Liudong Zhang ^1* Zhen Lei ¹ Zhigang Ye ² Zhiqiang Peng ²

• ¹ Gird Dispatch Control Center, State Grid Jiangsu Electric Power Company, Nanjing, China, State Grid Jiangsu Electric Power Co., LTD, Nanjing, Jiangsu Province, China
• ² State Grid Jiangsu Electric Power Research Institute, Nanjing, China, State Grid Jiangsu Electric Power Co., LTD, Nanjing, Jiangsu Province, China

The increasing penetration of distributed photovoltaic (PV) brings challenges to the safe and reliable operation of distribution networks, and thus the assessment of distributed PV carrying capacity is of great significance for distribution network planning. Therefore, a differentiated scenario-based distributed PV carrying capacity assessment method based on a combination of Convolutional Neural Networks (CNN) and Gated Recurrent Unit (GRU) is proposed. Firstly, the meteorological characteristics affecting PV power are quantitatively analyzed using Pearson's correlation coefficient, and the influence of external factors on PV power characteristics is assessed by integrating the measured data. Then, for the problem of high blindness of clustering parameters and initial clustering centers in the K-means clustering algorithm, the optimal number of clusters is determined by combining the cluster Density Based Index (DBI) and hierarchical clustering.

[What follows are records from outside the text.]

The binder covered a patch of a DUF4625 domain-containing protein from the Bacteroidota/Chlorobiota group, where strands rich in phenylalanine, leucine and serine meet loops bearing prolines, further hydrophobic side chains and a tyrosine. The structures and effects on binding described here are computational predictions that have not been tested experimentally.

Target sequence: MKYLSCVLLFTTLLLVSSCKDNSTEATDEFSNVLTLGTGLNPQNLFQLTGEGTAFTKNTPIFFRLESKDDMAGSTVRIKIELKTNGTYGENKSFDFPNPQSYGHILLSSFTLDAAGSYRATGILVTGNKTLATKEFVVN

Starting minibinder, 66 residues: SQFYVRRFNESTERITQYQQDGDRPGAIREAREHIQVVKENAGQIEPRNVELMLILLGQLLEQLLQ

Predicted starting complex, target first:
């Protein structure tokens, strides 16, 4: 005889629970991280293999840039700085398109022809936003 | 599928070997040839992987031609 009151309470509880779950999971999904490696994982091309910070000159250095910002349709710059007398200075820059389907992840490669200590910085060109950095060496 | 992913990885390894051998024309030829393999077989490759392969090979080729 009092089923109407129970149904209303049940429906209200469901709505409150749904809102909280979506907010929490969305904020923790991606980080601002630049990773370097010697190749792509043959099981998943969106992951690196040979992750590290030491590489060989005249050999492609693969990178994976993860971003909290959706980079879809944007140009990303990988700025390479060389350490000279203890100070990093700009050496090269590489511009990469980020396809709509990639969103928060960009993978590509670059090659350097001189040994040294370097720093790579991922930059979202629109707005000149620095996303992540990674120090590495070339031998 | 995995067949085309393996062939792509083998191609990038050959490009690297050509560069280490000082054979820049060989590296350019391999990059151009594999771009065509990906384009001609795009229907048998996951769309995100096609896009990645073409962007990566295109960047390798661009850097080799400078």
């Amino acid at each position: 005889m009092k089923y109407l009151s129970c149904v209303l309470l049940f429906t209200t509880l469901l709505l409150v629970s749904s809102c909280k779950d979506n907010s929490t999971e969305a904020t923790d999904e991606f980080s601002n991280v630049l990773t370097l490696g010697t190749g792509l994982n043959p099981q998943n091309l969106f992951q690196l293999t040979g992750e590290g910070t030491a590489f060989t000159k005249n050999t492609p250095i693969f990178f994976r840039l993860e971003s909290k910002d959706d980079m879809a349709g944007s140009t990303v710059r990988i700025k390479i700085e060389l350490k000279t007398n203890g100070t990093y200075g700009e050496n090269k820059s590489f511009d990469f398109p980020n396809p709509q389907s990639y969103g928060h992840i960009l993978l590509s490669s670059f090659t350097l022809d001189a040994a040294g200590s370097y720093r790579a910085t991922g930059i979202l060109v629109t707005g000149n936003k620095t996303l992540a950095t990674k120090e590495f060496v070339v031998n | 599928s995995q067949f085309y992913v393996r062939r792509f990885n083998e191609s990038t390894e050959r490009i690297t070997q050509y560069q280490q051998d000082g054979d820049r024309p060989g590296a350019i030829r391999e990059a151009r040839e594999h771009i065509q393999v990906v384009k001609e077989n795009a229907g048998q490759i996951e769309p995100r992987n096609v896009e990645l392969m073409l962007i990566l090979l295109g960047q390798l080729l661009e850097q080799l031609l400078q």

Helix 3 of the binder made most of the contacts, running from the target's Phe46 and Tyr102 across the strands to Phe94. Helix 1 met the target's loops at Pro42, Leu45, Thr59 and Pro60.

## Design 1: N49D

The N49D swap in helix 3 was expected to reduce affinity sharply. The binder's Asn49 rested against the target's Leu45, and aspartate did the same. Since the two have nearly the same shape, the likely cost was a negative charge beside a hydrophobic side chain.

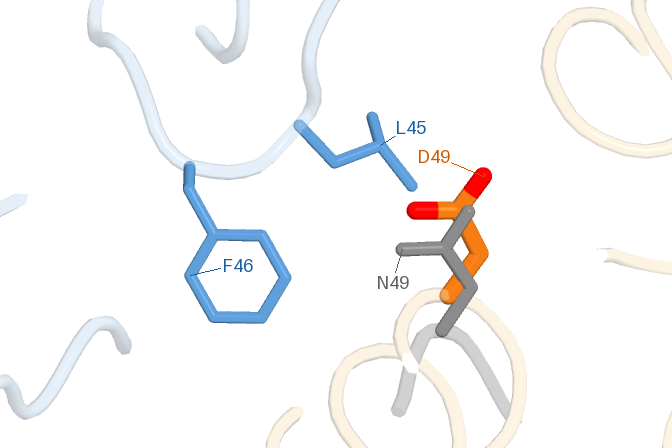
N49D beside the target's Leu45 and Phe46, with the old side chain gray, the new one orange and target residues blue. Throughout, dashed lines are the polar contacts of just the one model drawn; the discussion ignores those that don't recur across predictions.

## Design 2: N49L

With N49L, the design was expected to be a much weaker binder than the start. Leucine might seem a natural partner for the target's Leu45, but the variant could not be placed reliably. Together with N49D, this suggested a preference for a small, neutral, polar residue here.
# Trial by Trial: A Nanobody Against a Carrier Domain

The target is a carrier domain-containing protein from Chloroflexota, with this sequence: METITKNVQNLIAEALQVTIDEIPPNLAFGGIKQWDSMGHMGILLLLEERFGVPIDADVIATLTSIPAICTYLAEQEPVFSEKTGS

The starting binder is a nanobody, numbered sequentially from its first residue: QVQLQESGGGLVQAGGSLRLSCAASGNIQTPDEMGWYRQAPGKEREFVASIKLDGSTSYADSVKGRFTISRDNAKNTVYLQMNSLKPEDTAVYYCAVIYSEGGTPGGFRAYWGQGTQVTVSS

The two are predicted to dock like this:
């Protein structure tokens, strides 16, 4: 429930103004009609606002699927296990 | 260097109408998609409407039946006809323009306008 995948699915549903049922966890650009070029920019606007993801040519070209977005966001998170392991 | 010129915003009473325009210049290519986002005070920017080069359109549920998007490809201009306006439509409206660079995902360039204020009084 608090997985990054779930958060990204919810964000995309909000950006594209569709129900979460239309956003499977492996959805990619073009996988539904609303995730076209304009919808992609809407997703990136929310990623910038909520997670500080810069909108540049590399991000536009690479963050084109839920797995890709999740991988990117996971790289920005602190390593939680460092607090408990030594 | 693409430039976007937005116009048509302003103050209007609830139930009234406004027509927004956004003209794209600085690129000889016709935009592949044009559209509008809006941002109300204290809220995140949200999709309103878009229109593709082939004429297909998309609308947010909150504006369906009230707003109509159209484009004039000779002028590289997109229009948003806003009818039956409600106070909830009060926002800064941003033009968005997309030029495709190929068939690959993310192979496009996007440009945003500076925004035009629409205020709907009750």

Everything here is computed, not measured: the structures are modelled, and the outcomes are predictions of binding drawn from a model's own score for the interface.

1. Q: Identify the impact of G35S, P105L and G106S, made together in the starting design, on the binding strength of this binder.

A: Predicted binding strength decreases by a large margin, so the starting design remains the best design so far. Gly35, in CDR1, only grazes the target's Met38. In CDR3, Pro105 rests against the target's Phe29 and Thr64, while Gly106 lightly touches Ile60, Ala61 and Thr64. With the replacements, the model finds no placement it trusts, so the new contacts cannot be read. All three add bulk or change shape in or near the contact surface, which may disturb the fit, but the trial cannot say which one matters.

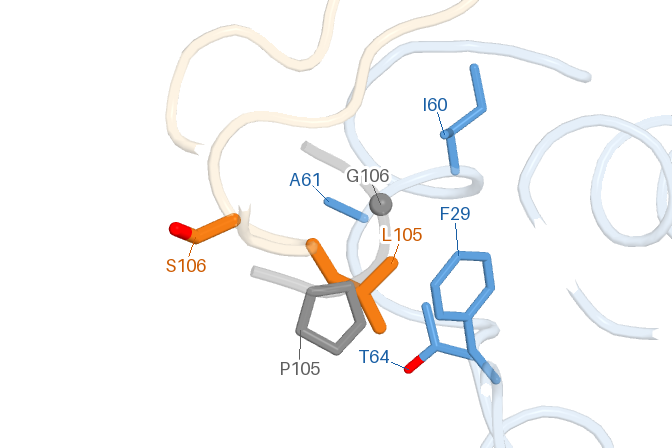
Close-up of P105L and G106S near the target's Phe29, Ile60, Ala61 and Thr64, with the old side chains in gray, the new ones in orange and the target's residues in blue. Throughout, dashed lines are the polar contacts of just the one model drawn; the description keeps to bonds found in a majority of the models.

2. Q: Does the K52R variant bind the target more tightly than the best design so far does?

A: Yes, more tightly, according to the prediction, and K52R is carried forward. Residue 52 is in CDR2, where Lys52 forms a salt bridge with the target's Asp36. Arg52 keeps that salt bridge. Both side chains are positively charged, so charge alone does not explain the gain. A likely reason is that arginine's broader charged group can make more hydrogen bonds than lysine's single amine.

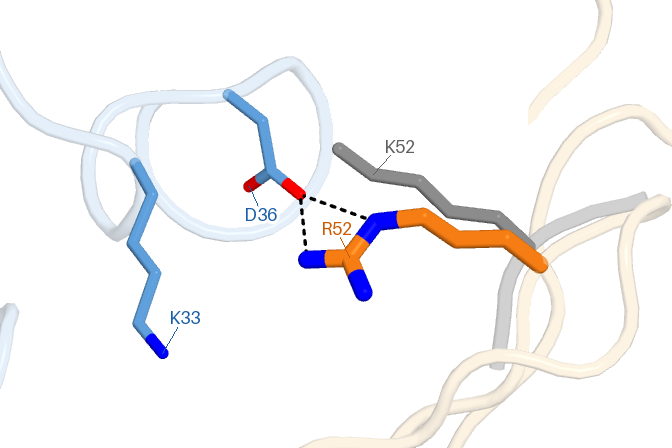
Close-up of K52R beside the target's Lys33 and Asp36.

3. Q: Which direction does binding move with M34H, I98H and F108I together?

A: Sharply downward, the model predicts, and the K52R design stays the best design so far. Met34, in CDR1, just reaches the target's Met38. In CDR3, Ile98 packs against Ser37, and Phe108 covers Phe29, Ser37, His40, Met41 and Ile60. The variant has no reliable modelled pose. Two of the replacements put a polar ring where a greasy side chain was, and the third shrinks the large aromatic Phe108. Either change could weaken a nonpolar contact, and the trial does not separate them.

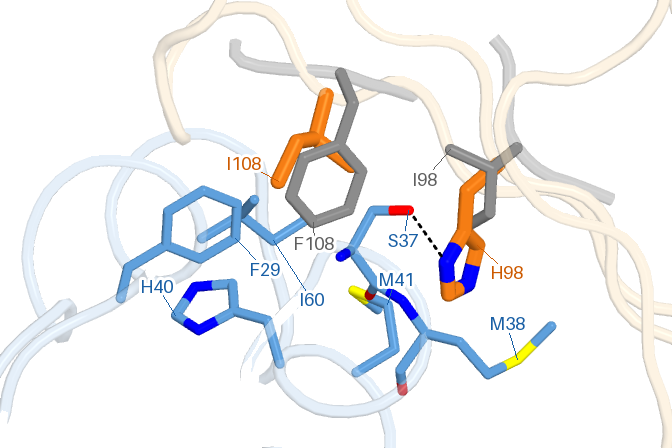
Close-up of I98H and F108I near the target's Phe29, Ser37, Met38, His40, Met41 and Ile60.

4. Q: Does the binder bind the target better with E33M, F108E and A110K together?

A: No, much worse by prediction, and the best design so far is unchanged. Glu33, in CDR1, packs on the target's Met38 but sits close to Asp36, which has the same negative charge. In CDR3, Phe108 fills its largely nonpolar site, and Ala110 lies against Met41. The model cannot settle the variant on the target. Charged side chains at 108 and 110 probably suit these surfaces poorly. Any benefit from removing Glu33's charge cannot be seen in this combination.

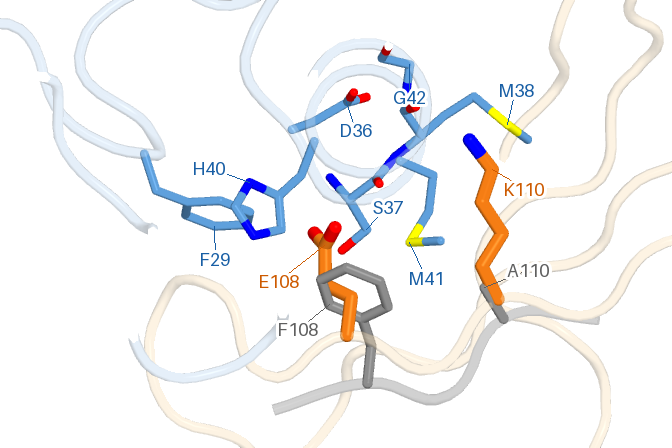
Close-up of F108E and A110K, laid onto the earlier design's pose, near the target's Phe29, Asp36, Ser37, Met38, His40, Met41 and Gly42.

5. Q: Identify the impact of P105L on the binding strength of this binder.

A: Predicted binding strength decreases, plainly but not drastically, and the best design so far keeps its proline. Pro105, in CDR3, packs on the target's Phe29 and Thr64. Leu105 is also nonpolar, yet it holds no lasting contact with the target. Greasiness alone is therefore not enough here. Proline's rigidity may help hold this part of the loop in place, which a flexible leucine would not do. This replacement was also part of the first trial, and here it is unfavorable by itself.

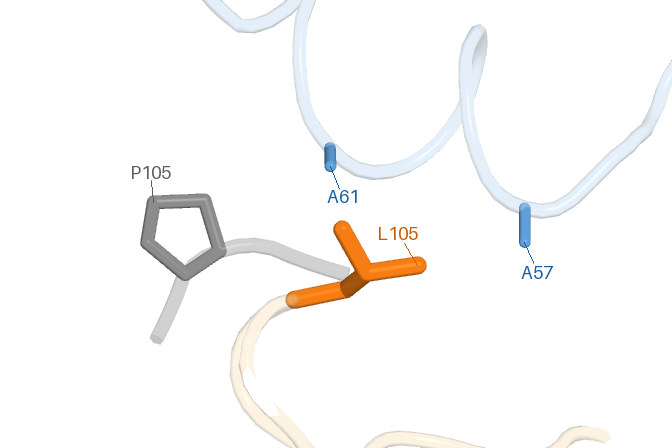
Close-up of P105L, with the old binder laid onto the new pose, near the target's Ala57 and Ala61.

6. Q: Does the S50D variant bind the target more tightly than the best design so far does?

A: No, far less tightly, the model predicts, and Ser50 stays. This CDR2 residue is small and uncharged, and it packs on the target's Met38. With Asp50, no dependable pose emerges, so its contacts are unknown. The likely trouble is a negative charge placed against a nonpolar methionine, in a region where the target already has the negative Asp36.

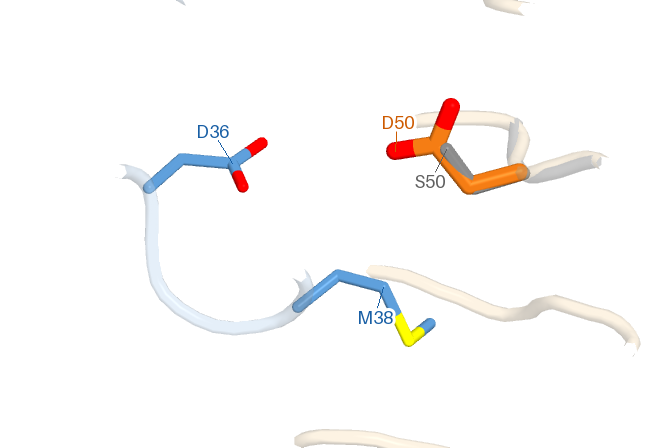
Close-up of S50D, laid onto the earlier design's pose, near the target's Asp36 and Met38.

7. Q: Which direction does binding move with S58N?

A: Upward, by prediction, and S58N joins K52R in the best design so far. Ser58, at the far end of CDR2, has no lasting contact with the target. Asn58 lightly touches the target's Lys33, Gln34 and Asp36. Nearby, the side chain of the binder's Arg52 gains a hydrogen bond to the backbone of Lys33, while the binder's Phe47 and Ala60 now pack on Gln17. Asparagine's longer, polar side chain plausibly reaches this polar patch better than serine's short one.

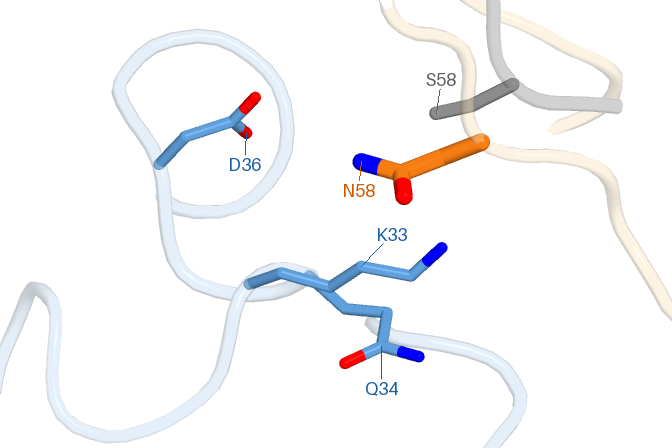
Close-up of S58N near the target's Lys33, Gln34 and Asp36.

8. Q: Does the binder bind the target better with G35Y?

The improved K-means clustering method reduces the complexity of massive scenarios to obtain distributed PV power under differentiated scenarios. On this basis, a distributed PV power prediction method based on the CNN-GRU model is proposed, which employs the CNN model for feature extraction of high-dimensional data, and then the temporal feature data are optimally trained by the GRU model. Based on the clustering results, the solution efficiency is effectively improved and the accurate prediction of distributed PV power is realized. Finally, taking into account the PV access demand of the distribution network, combined with the power flow calculation of distribution network, the bearing capacity of distribution network considering node voltage in differentiated scenarios is evaluated. In addition, verified by source-grid-load measured data in IEEE 33-bus distribution system, the simulation results show that the proposed CNN-GRU fusion deep learning model can accurately and efficiently assess the distributed PV carrying capacity of the distribution network and provide theoretical guidance for realizing distributed PV access on a large scale.